- [Task description] Scan the listing below for the word "backbone" and copy every line that has it.

━━━━━ Supplied information ━━━━━

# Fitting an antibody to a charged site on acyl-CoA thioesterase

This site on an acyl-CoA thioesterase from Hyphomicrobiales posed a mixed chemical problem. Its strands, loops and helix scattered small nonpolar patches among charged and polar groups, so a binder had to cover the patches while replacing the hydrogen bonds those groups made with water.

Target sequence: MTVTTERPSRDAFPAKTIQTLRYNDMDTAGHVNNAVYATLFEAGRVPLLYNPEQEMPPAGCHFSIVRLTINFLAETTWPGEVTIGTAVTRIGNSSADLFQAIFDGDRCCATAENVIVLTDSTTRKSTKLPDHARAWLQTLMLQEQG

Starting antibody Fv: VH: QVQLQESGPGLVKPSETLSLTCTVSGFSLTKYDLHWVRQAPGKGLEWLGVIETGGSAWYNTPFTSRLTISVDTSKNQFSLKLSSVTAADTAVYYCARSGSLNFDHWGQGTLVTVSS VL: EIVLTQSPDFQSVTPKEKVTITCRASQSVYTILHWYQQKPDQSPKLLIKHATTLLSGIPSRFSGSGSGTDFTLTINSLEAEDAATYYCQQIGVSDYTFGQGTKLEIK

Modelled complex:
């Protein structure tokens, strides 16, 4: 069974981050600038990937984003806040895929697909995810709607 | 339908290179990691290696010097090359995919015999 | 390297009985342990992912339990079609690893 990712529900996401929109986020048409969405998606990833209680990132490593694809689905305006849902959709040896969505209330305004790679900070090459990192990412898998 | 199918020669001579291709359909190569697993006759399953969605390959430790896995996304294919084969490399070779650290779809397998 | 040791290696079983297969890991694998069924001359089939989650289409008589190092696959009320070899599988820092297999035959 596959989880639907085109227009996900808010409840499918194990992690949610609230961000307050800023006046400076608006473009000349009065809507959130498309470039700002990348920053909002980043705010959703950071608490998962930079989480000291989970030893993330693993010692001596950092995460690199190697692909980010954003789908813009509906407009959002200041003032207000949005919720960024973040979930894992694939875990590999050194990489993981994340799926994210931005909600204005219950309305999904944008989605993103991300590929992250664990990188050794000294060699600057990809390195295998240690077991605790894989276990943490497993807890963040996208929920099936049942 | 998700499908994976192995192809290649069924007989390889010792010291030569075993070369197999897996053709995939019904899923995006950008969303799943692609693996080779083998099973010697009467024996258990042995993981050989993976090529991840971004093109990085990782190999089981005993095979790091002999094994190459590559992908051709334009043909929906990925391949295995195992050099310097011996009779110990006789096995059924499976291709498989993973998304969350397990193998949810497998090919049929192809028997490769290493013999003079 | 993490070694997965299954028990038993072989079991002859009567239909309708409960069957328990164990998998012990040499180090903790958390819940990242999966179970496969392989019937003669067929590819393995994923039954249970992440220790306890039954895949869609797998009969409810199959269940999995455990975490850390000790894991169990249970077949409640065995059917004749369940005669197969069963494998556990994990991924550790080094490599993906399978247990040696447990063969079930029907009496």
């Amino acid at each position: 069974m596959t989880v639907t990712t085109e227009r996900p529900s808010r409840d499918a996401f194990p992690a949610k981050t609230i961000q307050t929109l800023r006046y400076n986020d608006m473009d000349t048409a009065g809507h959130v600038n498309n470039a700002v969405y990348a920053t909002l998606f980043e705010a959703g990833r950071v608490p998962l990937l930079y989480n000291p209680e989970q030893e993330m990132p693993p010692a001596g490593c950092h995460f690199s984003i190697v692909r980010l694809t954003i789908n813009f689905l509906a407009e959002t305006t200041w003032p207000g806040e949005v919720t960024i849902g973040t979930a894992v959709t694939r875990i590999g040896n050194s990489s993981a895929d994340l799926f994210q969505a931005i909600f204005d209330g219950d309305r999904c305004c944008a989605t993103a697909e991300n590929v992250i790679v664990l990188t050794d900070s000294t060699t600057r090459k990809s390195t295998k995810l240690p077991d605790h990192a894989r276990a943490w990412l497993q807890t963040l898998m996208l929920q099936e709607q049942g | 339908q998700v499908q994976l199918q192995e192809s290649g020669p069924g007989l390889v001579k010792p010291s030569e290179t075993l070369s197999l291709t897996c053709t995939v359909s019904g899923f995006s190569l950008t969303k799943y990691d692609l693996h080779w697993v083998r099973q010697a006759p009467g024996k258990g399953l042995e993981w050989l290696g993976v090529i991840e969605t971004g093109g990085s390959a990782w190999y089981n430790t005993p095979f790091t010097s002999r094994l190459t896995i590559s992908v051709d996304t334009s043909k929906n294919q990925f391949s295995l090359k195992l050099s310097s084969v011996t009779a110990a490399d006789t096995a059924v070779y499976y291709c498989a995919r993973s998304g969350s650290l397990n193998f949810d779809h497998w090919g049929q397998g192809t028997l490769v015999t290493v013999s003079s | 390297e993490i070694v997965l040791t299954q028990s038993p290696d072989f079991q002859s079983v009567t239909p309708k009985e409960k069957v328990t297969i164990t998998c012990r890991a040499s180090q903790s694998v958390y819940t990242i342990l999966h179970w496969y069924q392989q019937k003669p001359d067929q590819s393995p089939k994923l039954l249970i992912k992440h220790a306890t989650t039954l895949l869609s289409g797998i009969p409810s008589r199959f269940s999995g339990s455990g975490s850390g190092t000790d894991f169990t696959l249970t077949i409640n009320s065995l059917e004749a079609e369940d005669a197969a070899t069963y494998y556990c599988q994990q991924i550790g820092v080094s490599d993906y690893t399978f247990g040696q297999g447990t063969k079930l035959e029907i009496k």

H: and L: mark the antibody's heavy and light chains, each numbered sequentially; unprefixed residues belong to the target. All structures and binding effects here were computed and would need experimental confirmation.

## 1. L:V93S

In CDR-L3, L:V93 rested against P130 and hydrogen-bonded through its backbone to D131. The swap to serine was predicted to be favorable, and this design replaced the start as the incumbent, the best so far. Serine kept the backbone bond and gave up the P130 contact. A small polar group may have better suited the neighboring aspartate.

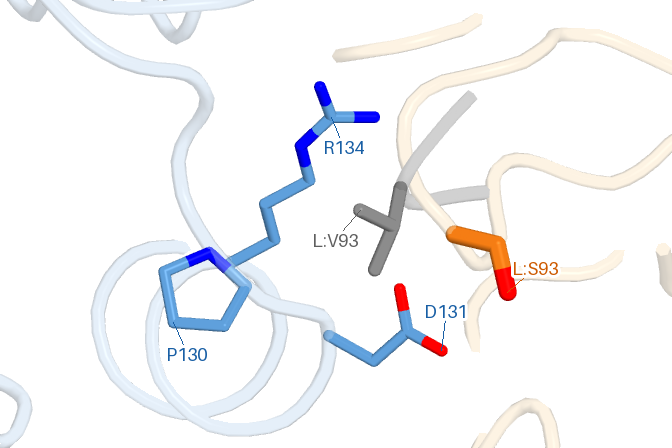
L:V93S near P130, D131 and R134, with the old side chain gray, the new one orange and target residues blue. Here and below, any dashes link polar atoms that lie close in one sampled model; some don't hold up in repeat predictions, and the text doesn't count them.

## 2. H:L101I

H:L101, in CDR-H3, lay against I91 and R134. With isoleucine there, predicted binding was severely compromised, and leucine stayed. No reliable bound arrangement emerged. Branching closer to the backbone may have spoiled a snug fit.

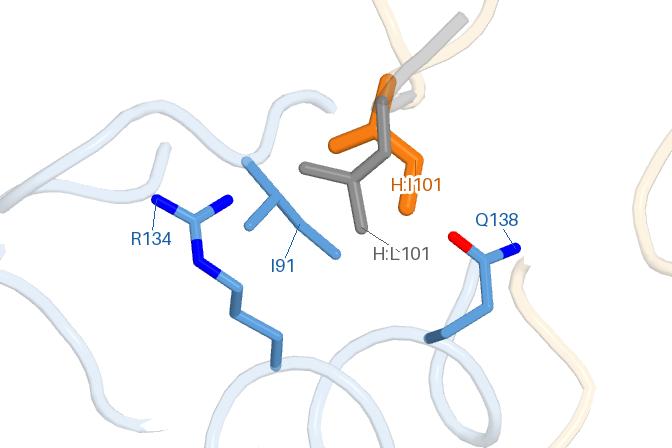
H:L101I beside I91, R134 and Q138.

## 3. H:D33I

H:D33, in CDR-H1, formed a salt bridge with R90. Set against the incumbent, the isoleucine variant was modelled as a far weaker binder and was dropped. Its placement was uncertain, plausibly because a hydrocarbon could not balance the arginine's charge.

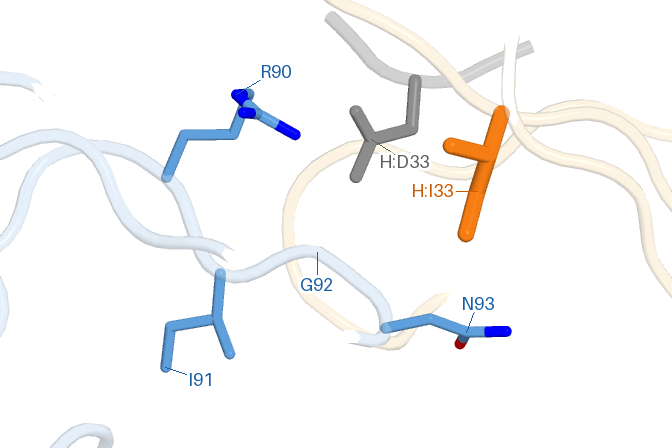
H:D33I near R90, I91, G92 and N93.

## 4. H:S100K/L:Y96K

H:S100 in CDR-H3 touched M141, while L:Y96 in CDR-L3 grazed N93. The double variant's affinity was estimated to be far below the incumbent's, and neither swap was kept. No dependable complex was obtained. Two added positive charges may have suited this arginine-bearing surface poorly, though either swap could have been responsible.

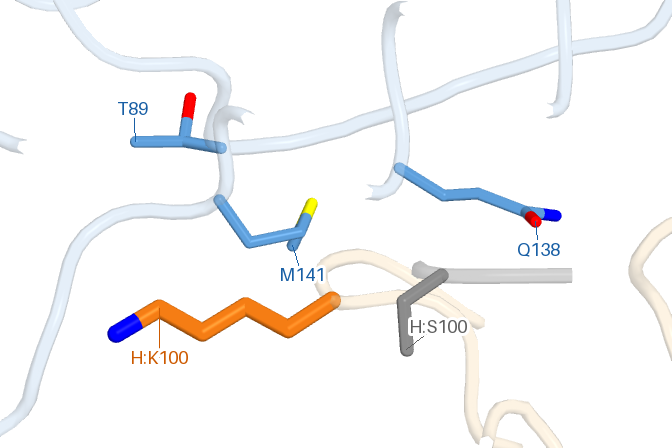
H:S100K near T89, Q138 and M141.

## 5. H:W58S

━━━━━

- [Solution to this task]
In CDR-L3, L:V93 rested against P130 and hydrogen-bonded through its backbone to D131. The swap to serine was predicted to be favorable, and this design replaced the start as the incumbent, the best so far. Serine kept the backbone bond and gave up the P130 contact. A small polar group may have better suited the neighboring aspartate.
H:L101, in CDR-H3, lay against I91 and R134. With isoleucine there, predicted binding was severely compromised, and leucine stayed. No reliable bound arrangement emerged. Branching closer to the backbone may have spoiled a snug fit.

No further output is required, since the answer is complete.